All this year I've felt this battle being fought inside of me. The tension between my own contradictions, my own selves colliding and not quite finding peace amongst themselves. And all the while, on the outside, looking in, our time's glaringly loud gospel; FIND YOURSELF! It evokes the image of someone rummaging through ones inner parts, trying them out, discarding them until one finds oneself, one's real self. Such an exhausting illusion, this quest for some hidden right way which we are doomed to spend our lives looking for. I am large. I contain multitudes, wrote Walt Whitman.
Never an enthusiastic math student, I quite enjoy calculating the sum at the end of each year. The word algebra comes from the Arabic meaning 'Reunion of broken parts'. Our obsession with keeping our lives sunny, neat and pretty, and throwing out the ugly, broken, messy bits digs at our humanism. It ripples across our ability to see one another and builds walls within and between us. We are large, we contain multitudes. And so, for the coming year, I wish for myself, and for you, that we put a little more algebra into our everyday lives.
Mind the body
Is there nowhere out of the mind, I asked last January, nodding to Sylvia Plath,
and vowing to put physicality back into my life.

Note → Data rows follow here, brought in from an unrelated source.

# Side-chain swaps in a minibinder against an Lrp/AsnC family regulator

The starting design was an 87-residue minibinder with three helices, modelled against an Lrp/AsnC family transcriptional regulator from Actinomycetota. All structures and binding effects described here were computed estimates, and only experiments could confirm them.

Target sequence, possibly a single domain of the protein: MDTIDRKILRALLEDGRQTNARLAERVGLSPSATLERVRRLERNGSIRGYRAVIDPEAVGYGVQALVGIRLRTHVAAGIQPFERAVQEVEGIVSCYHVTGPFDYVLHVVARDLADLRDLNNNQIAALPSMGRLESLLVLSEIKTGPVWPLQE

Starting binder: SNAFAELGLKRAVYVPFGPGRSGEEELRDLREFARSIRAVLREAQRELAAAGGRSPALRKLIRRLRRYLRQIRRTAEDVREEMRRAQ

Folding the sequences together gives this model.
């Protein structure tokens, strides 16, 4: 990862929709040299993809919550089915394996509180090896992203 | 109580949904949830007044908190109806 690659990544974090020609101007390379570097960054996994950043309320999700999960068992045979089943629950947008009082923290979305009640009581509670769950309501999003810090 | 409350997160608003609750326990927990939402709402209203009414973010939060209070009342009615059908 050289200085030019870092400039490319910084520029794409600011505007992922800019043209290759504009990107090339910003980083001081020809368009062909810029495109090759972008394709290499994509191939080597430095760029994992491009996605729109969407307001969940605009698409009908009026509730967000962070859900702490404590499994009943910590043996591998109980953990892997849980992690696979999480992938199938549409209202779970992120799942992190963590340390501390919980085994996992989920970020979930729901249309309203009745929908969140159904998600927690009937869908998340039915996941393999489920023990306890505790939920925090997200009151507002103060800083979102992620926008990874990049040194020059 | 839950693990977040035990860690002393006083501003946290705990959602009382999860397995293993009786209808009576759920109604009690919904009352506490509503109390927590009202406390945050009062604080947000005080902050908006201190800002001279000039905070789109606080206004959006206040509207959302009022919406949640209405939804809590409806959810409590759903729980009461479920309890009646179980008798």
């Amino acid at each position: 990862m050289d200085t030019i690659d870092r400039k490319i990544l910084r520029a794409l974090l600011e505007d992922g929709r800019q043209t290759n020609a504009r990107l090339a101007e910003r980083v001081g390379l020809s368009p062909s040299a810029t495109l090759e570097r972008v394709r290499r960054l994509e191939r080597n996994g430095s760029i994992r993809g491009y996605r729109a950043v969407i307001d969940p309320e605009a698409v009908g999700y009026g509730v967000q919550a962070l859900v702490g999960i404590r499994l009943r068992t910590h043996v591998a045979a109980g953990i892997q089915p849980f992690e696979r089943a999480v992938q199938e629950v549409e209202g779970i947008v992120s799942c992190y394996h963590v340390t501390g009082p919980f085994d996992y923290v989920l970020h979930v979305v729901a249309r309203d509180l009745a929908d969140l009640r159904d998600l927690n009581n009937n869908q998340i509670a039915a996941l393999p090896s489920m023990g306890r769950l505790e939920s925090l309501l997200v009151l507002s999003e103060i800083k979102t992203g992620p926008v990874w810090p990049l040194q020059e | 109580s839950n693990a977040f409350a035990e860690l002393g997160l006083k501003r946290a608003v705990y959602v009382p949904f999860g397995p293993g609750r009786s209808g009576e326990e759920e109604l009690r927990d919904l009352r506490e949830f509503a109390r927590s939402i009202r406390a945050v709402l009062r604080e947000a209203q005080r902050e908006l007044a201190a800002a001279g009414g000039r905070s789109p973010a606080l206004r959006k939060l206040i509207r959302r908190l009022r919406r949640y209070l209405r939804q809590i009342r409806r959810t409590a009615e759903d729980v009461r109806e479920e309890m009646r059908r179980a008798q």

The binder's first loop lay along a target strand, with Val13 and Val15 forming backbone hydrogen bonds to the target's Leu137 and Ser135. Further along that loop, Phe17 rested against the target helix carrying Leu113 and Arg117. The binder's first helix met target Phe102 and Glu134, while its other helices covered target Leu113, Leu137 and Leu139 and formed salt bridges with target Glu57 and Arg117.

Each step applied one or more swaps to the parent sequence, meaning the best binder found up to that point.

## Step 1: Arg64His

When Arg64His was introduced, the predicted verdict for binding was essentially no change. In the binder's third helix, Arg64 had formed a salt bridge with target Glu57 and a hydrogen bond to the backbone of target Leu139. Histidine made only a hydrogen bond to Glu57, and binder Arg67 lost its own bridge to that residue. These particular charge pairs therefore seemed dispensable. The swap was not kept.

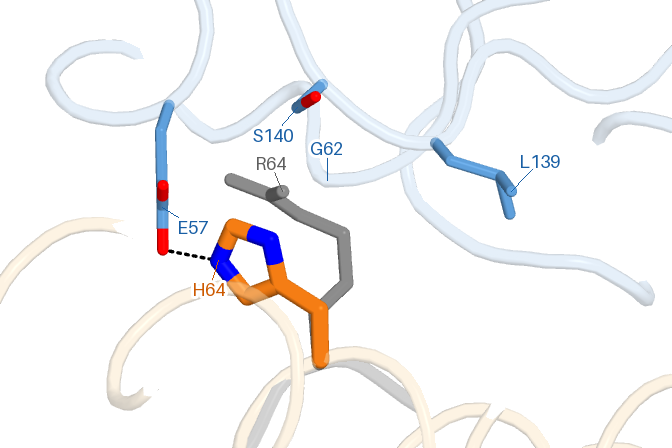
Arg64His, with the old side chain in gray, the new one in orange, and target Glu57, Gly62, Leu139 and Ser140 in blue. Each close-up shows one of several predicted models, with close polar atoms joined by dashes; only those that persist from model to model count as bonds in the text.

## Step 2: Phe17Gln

So many of my joys were abstractions.
Politics, philosophy, poetry are labors of the mind, not the body.
Surely, there's more to being human than cogito ergo sum?
Being diagnosed with a chronic disorder is an effective way to transition from mind to body.
As the body starts attacking itself, abstractions offer little help and poetry becomes a poor distraction.
It used to shield me from outside enemies, but my immune system has gone rogue- it rebels.
Moving into a disease is like diving through grief.
At times it is difficult to remember that this does not define me,
difficult to see that just because my body is fragile- I don't have to be.
But navigating between nodes of denial, melancholy and renegotiation,
I find myself seeing so clearly what we already know: the mind-body problem is a false dichotomy.
There's nothing I am thinking that does not originate in my anatomy.
There's no way out of the mind unless you leave your body behind, too.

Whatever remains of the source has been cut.